I Web Vitals di Google: First input delay (FID). Quanto devo aspettare per interagire con il sito?

Cos’è e come ottimizzare la metrica che misura il fattore interattività con gli utenti.

In ballo ci sono il posizionamento nei motori di ricerca e le conversioni, soprattutto da mobile.

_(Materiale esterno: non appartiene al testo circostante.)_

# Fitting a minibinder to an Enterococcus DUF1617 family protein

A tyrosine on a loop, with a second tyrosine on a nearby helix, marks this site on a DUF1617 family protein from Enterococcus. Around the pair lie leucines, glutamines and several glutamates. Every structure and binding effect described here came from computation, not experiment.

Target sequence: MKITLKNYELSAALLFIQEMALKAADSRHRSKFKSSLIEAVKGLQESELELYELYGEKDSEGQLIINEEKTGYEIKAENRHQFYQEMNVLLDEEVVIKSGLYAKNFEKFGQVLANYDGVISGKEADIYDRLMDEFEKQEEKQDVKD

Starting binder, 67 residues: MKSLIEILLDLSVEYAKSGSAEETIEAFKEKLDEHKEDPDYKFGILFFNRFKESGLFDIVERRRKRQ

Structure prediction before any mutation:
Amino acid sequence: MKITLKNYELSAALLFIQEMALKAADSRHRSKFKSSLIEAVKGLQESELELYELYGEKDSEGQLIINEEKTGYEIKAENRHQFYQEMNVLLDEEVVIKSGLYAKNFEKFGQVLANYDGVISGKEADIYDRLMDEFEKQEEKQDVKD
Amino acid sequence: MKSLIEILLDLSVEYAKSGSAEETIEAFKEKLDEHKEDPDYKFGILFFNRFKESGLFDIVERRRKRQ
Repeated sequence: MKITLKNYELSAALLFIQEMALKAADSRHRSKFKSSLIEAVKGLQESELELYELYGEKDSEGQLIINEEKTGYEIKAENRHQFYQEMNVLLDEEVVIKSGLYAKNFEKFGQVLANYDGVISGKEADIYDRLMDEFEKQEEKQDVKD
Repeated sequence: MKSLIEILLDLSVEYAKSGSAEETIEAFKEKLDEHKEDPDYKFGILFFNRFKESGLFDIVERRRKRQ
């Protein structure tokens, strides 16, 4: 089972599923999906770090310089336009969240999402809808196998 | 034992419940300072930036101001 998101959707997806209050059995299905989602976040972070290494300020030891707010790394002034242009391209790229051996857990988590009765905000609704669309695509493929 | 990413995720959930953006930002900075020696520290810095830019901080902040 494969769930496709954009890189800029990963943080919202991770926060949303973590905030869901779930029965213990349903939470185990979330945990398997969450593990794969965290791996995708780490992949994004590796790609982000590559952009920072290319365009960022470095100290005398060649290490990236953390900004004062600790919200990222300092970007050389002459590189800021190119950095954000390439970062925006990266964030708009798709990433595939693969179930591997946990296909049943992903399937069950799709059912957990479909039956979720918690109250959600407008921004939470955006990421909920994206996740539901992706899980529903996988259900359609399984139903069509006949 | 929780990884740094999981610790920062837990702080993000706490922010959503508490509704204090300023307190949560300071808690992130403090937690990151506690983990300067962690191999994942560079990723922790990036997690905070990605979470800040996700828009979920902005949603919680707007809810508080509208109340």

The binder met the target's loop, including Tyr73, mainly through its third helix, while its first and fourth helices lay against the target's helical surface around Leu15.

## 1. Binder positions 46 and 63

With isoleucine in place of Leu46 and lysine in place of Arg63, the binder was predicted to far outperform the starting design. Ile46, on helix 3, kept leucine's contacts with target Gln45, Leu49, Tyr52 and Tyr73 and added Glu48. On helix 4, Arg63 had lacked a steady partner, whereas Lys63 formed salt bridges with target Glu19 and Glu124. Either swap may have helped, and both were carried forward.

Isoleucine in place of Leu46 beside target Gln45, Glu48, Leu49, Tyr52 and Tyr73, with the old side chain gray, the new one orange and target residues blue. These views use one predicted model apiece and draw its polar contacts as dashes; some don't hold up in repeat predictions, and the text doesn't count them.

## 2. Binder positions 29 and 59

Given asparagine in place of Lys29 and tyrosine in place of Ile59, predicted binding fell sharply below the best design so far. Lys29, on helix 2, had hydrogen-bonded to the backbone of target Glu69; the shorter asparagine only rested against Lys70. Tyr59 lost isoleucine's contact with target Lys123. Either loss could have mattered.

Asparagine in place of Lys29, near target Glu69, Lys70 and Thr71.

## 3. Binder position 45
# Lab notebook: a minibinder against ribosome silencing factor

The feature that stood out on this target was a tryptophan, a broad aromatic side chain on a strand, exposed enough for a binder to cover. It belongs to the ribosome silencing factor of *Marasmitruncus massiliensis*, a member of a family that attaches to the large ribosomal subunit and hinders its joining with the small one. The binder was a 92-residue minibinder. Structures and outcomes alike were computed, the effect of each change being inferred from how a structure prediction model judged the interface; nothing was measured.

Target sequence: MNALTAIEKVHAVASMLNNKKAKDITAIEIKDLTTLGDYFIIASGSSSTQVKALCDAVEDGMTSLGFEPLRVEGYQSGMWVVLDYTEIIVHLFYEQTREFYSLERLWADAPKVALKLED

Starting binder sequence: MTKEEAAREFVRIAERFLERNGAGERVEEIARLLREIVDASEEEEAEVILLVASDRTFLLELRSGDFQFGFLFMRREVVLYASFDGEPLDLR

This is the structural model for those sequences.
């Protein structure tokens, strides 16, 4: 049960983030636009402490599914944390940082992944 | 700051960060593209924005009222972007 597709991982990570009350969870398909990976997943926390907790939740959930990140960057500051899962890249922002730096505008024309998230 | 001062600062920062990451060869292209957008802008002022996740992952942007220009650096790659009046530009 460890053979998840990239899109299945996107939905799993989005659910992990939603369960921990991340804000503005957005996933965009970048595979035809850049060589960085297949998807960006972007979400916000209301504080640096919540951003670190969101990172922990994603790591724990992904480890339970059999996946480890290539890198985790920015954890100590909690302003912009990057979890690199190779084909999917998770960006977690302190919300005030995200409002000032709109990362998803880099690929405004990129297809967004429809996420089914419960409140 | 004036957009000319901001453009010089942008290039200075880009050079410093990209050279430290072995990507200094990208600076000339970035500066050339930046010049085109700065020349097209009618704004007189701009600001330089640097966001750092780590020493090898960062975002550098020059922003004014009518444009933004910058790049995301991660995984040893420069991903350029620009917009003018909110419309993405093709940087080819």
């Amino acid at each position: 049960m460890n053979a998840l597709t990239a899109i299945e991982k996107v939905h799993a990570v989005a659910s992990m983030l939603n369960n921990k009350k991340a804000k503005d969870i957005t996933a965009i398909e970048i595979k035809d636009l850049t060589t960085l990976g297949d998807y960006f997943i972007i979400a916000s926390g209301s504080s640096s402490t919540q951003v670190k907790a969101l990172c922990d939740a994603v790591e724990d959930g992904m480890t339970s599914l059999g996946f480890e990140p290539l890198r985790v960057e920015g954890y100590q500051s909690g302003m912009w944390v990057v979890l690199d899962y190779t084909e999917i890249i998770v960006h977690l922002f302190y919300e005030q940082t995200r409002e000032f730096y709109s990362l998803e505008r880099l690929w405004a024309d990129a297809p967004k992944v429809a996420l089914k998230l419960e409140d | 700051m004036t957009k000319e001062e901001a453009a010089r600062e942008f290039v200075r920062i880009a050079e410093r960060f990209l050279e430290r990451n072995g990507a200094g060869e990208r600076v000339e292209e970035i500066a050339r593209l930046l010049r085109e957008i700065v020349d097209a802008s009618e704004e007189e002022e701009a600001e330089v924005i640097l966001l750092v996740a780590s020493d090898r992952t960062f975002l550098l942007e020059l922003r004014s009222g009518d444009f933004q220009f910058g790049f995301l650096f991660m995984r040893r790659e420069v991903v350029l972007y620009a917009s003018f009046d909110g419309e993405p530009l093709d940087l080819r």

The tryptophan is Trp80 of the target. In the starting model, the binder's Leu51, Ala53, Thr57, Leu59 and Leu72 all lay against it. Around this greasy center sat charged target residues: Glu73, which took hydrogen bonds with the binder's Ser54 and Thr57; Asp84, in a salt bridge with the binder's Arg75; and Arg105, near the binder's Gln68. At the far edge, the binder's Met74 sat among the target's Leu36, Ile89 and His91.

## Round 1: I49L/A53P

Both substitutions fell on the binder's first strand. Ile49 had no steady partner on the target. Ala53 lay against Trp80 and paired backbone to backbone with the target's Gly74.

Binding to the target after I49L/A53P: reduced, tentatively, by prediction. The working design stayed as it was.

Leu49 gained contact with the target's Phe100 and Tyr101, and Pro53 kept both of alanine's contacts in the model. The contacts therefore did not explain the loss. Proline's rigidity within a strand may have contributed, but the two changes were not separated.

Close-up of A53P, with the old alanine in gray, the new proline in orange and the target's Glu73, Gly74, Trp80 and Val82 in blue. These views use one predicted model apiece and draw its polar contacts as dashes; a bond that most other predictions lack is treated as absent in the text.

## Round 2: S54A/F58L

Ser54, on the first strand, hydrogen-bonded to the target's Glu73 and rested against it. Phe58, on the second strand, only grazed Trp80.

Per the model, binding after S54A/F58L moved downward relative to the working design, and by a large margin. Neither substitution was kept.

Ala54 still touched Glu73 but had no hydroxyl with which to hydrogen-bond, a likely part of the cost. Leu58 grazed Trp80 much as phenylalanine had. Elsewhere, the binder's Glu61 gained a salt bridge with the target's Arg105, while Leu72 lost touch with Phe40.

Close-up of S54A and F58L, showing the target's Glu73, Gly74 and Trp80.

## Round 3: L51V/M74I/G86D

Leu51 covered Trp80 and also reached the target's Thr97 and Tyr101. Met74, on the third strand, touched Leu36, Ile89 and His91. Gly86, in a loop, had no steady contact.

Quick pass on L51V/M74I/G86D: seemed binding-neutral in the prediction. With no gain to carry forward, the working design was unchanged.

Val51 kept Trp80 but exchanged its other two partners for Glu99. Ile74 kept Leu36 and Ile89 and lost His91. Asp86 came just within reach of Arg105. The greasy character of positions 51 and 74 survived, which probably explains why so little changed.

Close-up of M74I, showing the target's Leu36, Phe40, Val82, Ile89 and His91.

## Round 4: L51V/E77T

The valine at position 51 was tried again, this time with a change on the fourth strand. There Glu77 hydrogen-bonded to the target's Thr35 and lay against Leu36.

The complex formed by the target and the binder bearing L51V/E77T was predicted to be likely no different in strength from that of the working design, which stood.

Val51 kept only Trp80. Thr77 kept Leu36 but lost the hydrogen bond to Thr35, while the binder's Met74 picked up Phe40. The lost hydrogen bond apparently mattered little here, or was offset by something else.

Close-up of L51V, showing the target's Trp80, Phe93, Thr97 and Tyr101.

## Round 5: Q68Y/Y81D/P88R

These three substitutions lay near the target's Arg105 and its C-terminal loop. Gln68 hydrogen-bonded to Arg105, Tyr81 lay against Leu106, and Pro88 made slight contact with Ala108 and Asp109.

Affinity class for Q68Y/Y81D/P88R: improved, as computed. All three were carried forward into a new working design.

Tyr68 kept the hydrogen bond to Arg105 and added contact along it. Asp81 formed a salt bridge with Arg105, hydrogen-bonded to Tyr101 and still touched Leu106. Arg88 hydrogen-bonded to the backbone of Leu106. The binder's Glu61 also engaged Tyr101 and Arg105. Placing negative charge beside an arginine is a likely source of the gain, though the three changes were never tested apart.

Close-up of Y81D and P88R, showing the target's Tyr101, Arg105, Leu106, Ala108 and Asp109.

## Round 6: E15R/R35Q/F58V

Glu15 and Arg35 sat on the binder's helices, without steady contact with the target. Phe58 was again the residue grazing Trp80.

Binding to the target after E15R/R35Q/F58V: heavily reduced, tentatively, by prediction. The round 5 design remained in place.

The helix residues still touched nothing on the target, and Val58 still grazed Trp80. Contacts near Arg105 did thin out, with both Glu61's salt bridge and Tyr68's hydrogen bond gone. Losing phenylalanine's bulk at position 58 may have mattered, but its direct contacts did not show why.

Vi è mai capitato di dimenticarvi che cosa stavate cercando in un sito perché la risposta a un vostro clic su un pulsante o su un link è stata più lunga e noiosa del previsto? Capita spesso, almeno più volte di quanto ci si potrebbe aspettare, soprattutto su dispositivi mobili, e in genere il risultato è l’abbandono di quel sito con un “a rivederci mai”. Un’esperienza soggettiva confermata da una ricerca di Cromium: l’attenzione di un utente su dispositivo mobile non supera gli 8 secondi e pone il tempo ottimale per la risposta attesa a 4 secondi. Ecco, tra gli obiettivi di Google Page Experience, l’update pensato per migliorare la UX in rete, c’è anche questo: scongiurare che l’interazione tra utenti e sito sia disastrosa o quanto meno non confortevole, soprattutto sugli smartphone dove sempre più si concentrano ricerche e conversioni. 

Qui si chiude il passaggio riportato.